Problem to work on :: Each line of the records that holds the word "domain" should be copied out.

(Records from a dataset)
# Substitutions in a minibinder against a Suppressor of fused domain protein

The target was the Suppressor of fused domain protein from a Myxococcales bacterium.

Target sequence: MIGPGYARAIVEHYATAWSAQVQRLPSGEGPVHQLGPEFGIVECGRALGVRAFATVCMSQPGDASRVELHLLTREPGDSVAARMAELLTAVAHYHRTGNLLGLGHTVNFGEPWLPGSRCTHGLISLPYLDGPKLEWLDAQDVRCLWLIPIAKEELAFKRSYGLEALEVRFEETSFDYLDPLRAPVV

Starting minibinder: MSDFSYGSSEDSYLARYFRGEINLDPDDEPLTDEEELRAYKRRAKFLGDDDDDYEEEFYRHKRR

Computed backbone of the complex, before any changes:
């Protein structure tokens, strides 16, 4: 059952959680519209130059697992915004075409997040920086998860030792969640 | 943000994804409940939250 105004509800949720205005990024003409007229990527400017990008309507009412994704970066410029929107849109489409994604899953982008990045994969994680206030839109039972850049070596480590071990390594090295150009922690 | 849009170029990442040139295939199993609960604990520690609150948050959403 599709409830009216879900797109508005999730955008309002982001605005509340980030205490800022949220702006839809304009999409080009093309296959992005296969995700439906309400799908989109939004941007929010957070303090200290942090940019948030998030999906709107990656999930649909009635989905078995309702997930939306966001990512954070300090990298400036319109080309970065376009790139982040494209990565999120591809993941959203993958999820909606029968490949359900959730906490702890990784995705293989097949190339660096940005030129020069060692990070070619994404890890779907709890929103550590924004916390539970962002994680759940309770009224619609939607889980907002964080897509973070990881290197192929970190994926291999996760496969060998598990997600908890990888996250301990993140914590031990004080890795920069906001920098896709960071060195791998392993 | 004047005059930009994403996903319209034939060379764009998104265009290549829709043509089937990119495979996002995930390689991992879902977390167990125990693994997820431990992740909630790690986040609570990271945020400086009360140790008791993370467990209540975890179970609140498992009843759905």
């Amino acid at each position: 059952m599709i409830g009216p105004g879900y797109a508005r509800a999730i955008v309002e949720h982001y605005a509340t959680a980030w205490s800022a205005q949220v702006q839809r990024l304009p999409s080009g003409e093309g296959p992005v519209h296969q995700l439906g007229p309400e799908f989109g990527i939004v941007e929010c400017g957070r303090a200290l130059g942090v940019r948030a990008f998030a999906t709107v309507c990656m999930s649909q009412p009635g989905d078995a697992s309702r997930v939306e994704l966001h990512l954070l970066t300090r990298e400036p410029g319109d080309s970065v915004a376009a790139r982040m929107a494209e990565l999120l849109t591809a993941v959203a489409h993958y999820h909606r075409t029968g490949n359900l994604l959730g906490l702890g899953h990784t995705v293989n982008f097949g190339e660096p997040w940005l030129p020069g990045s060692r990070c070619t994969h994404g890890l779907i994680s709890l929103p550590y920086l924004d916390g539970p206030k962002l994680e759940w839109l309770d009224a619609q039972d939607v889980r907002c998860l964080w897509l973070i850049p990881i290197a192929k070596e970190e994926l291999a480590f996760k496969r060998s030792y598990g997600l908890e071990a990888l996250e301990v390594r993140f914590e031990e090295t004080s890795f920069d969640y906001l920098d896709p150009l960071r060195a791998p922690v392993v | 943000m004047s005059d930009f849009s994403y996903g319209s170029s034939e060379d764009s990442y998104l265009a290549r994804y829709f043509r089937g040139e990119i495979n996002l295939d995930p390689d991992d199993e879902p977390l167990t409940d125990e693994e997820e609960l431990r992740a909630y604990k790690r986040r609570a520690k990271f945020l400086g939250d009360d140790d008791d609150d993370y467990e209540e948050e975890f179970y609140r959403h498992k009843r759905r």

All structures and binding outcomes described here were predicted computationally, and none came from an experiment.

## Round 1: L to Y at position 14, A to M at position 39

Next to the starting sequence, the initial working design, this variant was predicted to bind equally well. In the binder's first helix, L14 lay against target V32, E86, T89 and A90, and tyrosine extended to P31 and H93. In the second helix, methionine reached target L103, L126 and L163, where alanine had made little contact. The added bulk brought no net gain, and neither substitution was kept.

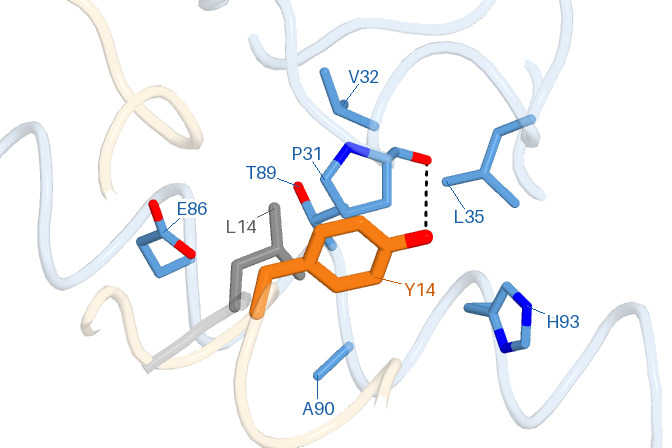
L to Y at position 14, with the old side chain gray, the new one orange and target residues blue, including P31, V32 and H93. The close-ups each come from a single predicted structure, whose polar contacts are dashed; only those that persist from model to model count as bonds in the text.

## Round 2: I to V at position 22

Written response ::
# Substitutions in a minibinder against a Suppressor of fused domain protein
The target was the Suppressor of fused domain protein from a Myxococcales bacterium.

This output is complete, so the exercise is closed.